W trakcie rozprawy przed TK zarówno przedstawiciel Sejmu, jak i prokuratora generalnego wnosili o uchylenie zaskarżonych przepisów. Opinię tę podzielał także przedstawiciel Rzecznika Praw Obywatelskich. Trybunał zajął odmienne stanowisko.

W ocenie TK "wprowadzenie autoryzacji należy uznać za konieczne w demokratycznym państwie prawnym ze względu na potrzebę ochrony wolności i praw osób informujących, w tym przede wszystkim ich dóbr osobistych".

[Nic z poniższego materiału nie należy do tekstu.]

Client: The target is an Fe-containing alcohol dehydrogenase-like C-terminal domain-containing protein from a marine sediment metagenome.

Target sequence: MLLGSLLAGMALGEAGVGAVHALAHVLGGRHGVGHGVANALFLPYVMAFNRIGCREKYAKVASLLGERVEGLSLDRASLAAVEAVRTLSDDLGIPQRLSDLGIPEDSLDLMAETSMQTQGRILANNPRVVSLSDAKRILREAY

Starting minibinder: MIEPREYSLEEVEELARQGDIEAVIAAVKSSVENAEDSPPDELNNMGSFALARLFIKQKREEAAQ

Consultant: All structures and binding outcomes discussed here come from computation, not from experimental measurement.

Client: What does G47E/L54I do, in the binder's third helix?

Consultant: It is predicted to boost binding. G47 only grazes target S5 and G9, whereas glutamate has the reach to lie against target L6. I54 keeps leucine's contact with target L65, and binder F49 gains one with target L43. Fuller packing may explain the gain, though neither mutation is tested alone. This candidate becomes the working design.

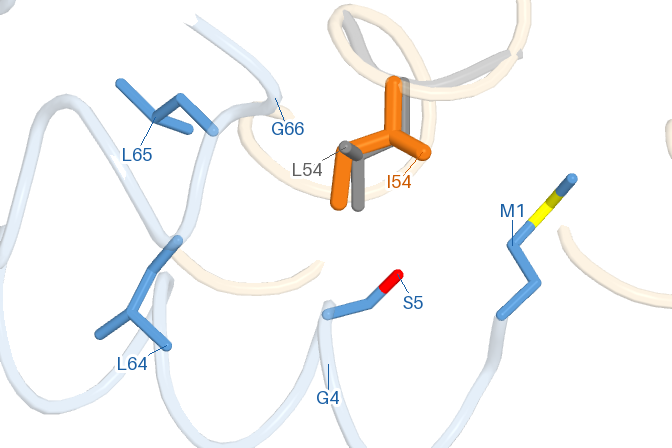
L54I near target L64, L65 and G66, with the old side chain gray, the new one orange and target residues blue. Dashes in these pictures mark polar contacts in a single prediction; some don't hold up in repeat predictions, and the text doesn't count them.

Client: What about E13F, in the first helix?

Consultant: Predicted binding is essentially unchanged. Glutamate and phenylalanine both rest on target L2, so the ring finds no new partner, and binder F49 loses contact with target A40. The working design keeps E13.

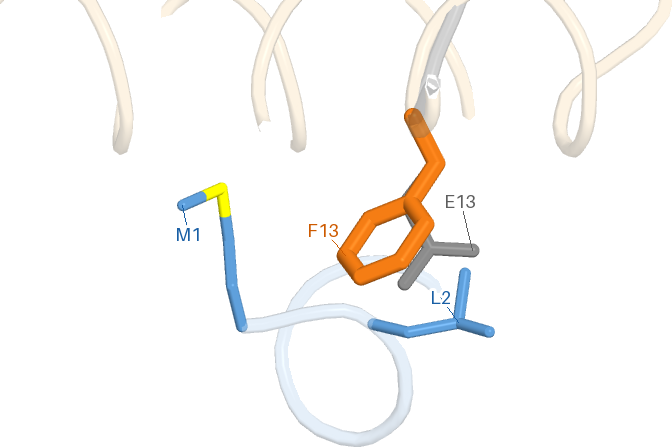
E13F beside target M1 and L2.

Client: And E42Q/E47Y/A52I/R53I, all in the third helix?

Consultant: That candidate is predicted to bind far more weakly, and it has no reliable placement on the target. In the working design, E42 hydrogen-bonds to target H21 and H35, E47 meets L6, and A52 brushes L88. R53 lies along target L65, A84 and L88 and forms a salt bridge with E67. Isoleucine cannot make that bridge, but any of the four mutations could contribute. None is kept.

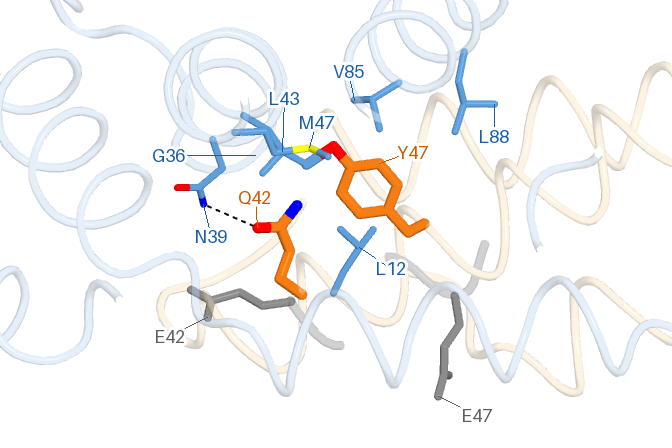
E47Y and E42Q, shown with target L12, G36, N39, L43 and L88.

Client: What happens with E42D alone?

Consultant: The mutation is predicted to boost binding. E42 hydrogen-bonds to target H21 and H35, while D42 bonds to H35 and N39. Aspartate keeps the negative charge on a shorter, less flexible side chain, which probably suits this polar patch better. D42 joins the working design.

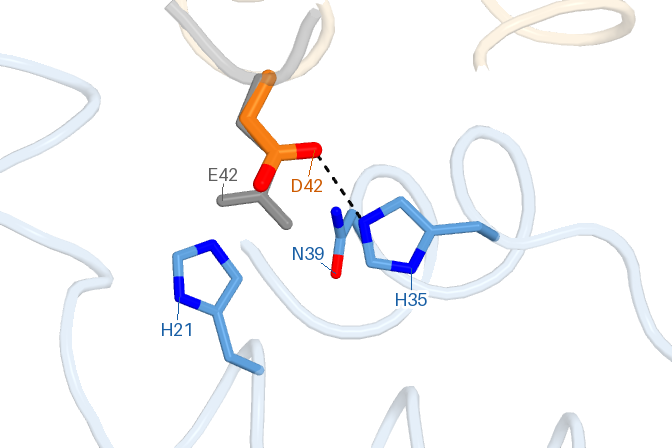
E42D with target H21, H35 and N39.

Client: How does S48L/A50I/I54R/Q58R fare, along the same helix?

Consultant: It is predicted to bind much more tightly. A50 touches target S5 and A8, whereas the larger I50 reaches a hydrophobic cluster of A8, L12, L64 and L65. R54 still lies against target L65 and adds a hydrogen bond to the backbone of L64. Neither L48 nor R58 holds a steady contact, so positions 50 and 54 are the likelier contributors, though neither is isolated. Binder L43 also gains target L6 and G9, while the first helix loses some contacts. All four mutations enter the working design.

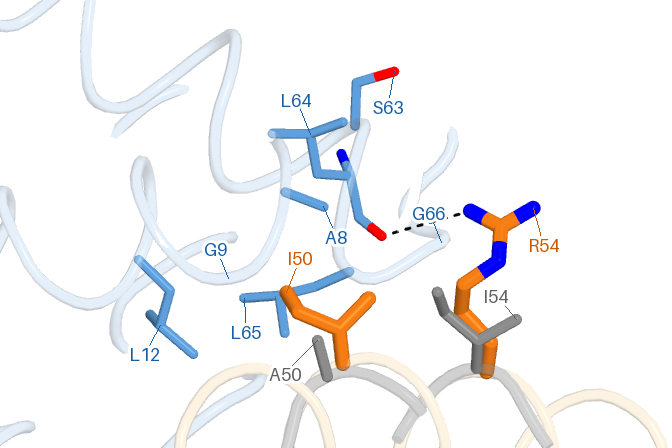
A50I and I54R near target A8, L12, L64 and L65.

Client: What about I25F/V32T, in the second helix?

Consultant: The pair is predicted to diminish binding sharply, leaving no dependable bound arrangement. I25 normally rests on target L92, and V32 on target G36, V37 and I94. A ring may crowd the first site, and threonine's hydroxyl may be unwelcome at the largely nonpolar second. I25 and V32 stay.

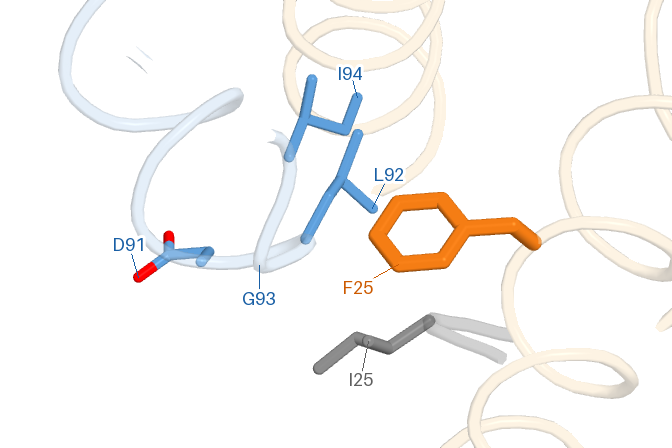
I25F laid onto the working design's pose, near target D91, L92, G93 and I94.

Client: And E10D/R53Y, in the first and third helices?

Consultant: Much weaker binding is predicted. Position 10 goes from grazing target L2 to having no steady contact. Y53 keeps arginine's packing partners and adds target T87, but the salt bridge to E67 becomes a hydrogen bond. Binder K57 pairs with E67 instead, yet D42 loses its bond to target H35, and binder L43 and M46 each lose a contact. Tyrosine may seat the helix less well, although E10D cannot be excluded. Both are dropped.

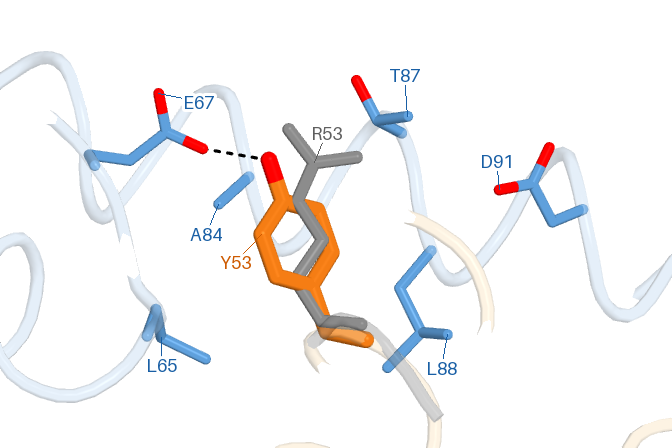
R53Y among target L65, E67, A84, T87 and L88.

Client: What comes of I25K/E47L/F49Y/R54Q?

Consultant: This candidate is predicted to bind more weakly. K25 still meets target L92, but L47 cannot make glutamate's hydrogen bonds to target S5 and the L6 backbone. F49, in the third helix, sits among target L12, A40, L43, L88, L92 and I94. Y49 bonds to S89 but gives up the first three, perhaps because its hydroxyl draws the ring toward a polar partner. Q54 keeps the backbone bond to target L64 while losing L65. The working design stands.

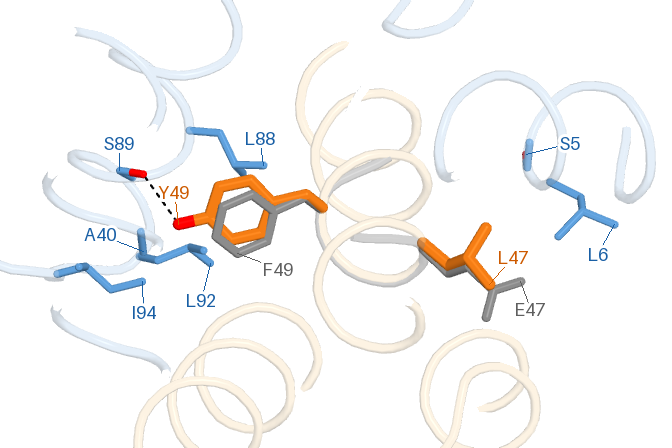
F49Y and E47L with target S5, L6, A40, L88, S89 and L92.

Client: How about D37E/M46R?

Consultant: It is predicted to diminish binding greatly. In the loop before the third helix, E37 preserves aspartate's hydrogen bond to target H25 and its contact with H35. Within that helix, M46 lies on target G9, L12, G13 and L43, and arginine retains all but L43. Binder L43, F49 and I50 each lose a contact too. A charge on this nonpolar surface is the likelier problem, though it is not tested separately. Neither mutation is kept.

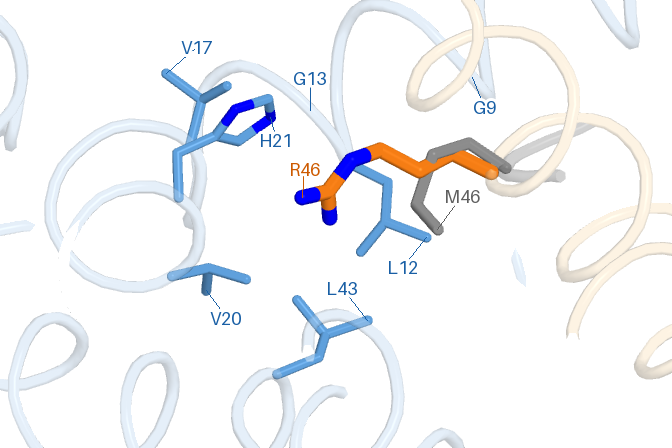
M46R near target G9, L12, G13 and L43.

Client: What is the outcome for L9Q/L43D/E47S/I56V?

TK zaznaczył, że "prawo do autoryzacji odnosi się jedynie do wypowiedzi dosłownie cytowanych, a zatem nie ogranicza ono prawa dziennikarza do opisowego traktowania myśli, a tym samym prawa do informowania".
gul-Seattle
PostWysłany: Czw 11:16, 12 Cze 2008    Temat postu:

Oj parobku,tobie szkodza dacyty! Chemia jest szkodliwa na zdrowie,mozna "easy" przedawkowac
rot
PostWysłany: Nie 22:18, 11 Lis 2007    Temat postu:

Oczywiście, że "Dziennik" uprawia antyPiSowską politykę, pod płaszczykiem analizy i diagnozy najemników-dziennikarzy
admin
PostWysłany: Nie 22:16, 11 Lis 2007    Temat postu: Karski: "Dziennik" zniekształcił moje wypowiedzi

Wiceminister spraw zagranicznych Karol Karski poinformował, że skieruje do sądu pozew w sprawie publikacji "Dziennika" dotyczącej kompetencji prezydenta i rządu w zakresie polityki zagranicznej.
Chodzi o piątkowy artykuł. "Dziennik" napisał w nim, że jeśli desygnowany na premiera Donald Tusk powoła na szef MSZ Radosława Sikorskiego, prezydent może nie pozwolić na zmianę ambasadorów.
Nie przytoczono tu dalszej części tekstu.